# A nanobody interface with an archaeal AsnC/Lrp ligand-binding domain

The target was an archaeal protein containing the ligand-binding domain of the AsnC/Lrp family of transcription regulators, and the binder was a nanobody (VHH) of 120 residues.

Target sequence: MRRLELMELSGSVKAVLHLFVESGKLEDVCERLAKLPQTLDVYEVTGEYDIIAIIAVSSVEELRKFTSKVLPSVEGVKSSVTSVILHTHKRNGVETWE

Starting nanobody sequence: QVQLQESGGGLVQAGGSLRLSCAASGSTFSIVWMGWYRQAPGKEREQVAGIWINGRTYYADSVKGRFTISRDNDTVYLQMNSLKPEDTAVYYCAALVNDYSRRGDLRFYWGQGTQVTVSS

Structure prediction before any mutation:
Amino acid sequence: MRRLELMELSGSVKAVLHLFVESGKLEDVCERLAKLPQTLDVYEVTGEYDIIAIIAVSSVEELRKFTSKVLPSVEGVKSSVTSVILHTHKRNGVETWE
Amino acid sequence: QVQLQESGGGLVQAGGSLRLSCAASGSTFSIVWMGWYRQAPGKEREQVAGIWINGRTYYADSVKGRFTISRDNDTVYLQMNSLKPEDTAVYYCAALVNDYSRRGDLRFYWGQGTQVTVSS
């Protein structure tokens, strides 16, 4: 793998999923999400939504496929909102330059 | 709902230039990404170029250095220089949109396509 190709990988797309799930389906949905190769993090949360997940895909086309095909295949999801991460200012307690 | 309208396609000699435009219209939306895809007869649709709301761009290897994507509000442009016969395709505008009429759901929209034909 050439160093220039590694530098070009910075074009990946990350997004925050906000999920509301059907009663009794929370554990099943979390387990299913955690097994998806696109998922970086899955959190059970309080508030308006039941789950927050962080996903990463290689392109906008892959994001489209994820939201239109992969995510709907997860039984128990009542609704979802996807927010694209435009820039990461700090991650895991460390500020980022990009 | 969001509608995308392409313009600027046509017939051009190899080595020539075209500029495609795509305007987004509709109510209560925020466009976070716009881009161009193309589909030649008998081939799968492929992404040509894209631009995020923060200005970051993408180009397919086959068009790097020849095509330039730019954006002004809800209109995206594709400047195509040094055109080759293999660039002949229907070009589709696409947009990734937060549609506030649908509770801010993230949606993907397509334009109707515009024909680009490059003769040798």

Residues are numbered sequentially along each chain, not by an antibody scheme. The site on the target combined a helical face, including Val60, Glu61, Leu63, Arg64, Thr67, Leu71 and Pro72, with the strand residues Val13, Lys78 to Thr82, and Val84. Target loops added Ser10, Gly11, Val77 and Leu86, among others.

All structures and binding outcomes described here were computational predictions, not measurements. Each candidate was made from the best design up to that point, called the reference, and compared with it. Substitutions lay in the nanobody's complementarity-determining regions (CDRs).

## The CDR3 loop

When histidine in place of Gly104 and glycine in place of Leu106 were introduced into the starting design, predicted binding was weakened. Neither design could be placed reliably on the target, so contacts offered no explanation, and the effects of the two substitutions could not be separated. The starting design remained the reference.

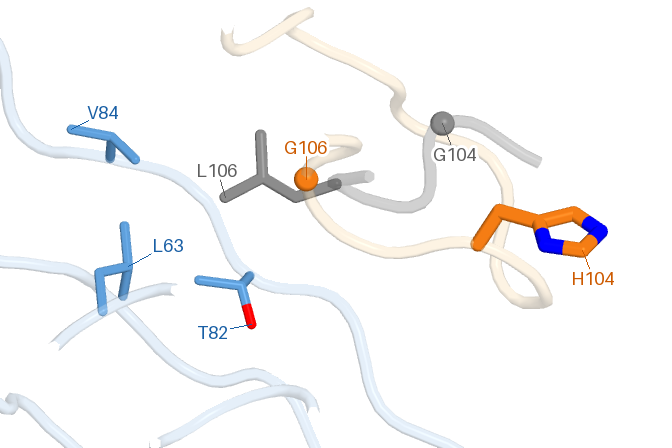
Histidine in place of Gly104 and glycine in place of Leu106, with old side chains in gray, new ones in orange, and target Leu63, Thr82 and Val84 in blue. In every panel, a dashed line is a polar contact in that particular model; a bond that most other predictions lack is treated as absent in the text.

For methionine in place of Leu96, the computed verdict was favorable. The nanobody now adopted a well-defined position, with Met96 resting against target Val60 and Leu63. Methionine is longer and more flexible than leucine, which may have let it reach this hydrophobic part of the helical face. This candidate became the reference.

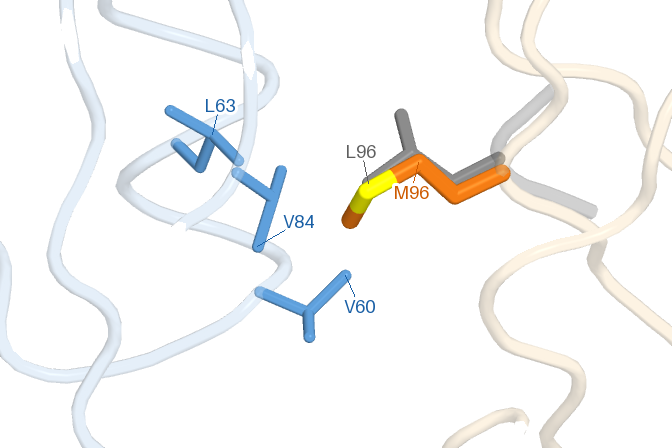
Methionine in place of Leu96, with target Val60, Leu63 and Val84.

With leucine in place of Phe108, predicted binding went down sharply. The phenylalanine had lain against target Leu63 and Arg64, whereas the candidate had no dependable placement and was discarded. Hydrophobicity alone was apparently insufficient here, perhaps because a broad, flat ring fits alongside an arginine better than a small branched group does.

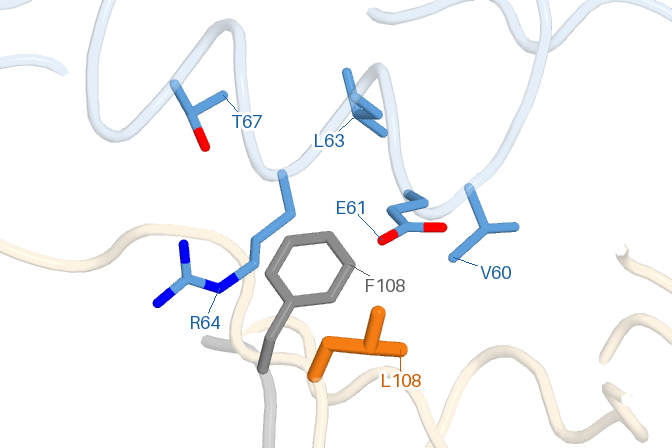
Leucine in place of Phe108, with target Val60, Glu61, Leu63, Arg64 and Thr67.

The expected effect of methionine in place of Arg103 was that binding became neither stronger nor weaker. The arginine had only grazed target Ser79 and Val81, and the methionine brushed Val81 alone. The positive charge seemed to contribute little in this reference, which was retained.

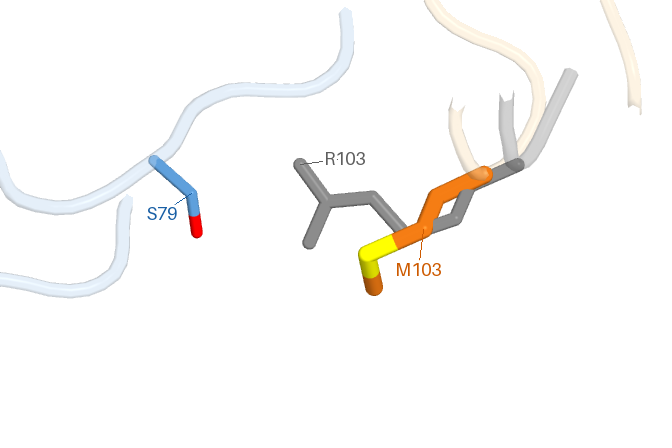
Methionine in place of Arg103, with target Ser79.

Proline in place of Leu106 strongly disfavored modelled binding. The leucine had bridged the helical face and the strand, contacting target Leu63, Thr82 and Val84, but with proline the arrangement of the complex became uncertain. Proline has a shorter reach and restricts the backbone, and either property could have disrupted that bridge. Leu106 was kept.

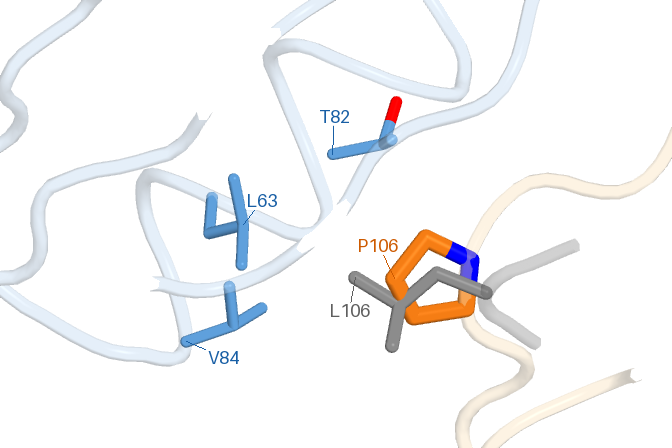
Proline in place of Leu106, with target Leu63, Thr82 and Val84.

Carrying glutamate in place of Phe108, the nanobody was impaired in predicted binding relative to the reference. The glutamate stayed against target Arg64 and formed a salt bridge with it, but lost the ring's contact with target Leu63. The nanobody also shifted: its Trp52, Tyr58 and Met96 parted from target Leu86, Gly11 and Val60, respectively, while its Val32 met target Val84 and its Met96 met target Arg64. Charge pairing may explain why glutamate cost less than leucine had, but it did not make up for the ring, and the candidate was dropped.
※ ※ ※
Your reply should consist solely of the lines from the line containing "With leucine in" through the last line of the listing, unchanged and free of pictures.

With leucine in place of Phe108, predicted binding went down sharply. The phenylalanine had lain against target Leu63 and Arg64, whereas the candidate had no dependable placement and was discarded. Hydrophobicity alone was apparently insufficient here, perhaps because a broad, flat ring fits alongside an arginine better than a small branched group does.

Leucine in place of Phe108, with target Val60, Glu61, Leu63, Arg64 and Thr67.

The expected effect of methionine in place of Arg103 was that binding became neither stronger nor weaker. The arginine had only grazed target Ser79 and Val81, and the methionine brushed Val81 alone. The positive charge seemed to contribute little in this reference, which was retained.

Methionine in place of Arg103, with target Ser79.

Proline in place of Leu106 strongly disfavored modelled binding. The leucine had bridged the helical face and the strand, contacting target Leu63, Thr82 and Val84, but with proline the arrangement of the complex became uncertain. Proline has a shorter reach and restricts the backbone, and either property could have disrupted that bridge. Leu106 was kept.

Proline in place of Leu106, with target Leu63, Thr82 and Val84.

Carrying glutamate in place of Phe108, the nanobody was impaired in predicted binding relative to the reference. The glutamate stayed against target Arg64 and formed a salt bridge with it, but lost the ring's contact with target Leu63. The nanobody also shifted: its Trp52, Tyr58 and Met96 parted from target Leu86, Gly11 and Val60, respectively, while its Val32 met target Val84 and its Met96 met target Arg64. Charge pairing may explain why glutamate cost less than leucine had, but it did not make up for the ring, and the candidate was dropped.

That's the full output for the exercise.